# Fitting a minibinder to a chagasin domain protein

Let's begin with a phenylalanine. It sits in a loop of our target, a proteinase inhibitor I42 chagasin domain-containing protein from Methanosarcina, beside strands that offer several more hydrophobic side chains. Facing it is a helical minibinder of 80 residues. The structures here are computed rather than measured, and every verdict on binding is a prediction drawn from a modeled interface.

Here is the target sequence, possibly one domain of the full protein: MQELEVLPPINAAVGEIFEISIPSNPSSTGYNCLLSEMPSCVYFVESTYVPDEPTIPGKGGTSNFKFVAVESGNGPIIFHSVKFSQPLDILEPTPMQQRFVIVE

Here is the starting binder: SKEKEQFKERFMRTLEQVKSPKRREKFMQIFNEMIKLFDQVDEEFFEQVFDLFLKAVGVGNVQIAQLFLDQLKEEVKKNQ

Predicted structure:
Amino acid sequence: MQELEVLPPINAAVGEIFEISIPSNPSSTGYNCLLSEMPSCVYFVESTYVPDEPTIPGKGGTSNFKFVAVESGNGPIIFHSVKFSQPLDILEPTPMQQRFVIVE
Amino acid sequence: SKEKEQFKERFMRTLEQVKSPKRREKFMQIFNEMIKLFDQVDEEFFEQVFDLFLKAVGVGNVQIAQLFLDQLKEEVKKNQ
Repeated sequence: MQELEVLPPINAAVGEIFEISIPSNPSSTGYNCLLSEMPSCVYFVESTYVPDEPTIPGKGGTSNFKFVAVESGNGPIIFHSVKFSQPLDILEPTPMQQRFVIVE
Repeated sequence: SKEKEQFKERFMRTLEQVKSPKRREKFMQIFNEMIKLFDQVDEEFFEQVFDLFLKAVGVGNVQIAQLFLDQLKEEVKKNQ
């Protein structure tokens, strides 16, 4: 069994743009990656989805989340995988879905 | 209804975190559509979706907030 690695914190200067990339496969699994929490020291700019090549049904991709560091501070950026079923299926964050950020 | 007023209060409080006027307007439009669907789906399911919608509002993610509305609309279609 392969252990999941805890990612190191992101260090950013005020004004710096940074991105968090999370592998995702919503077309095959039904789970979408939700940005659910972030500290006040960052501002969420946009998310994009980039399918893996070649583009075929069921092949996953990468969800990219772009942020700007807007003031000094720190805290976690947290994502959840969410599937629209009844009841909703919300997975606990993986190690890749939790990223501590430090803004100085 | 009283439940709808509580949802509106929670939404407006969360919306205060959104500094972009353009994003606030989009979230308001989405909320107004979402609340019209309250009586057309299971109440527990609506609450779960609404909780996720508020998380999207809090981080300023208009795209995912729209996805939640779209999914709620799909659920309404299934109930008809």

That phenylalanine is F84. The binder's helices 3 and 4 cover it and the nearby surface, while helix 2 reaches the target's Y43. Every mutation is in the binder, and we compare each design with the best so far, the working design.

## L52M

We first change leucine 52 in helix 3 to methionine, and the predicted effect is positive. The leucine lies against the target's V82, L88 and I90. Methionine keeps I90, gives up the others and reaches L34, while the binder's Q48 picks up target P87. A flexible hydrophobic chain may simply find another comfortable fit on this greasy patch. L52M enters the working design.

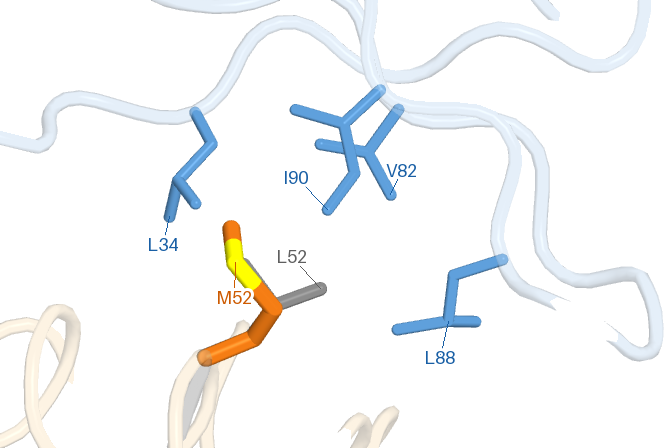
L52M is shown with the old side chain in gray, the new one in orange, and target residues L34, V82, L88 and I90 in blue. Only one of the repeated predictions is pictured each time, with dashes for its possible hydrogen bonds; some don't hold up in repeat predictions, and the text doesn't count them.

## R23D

==========

_What is expected_
Wherever a line in the data above holds the word "reaches", copy that line.

_Task result_
That phenylalanine is F84. The binder's helices 3 and 4 cover it and the nearby surface, while helix 2 reaches the target's Y43. Every mutation is in the binder, and we compare each design with the best so far, the working design.
We first change leucine 52 in helix 3 to methionine, and the predicted effect is positive. The leucine lies against the target's V82, L88 and I90. Methionine keeps I90, gives up the others and reaches L34, while the binder's Q48 picks up target P87. A flexible hydrophobic chain may simply find another comfortable fit on this greasy patch. L52M enters the working design.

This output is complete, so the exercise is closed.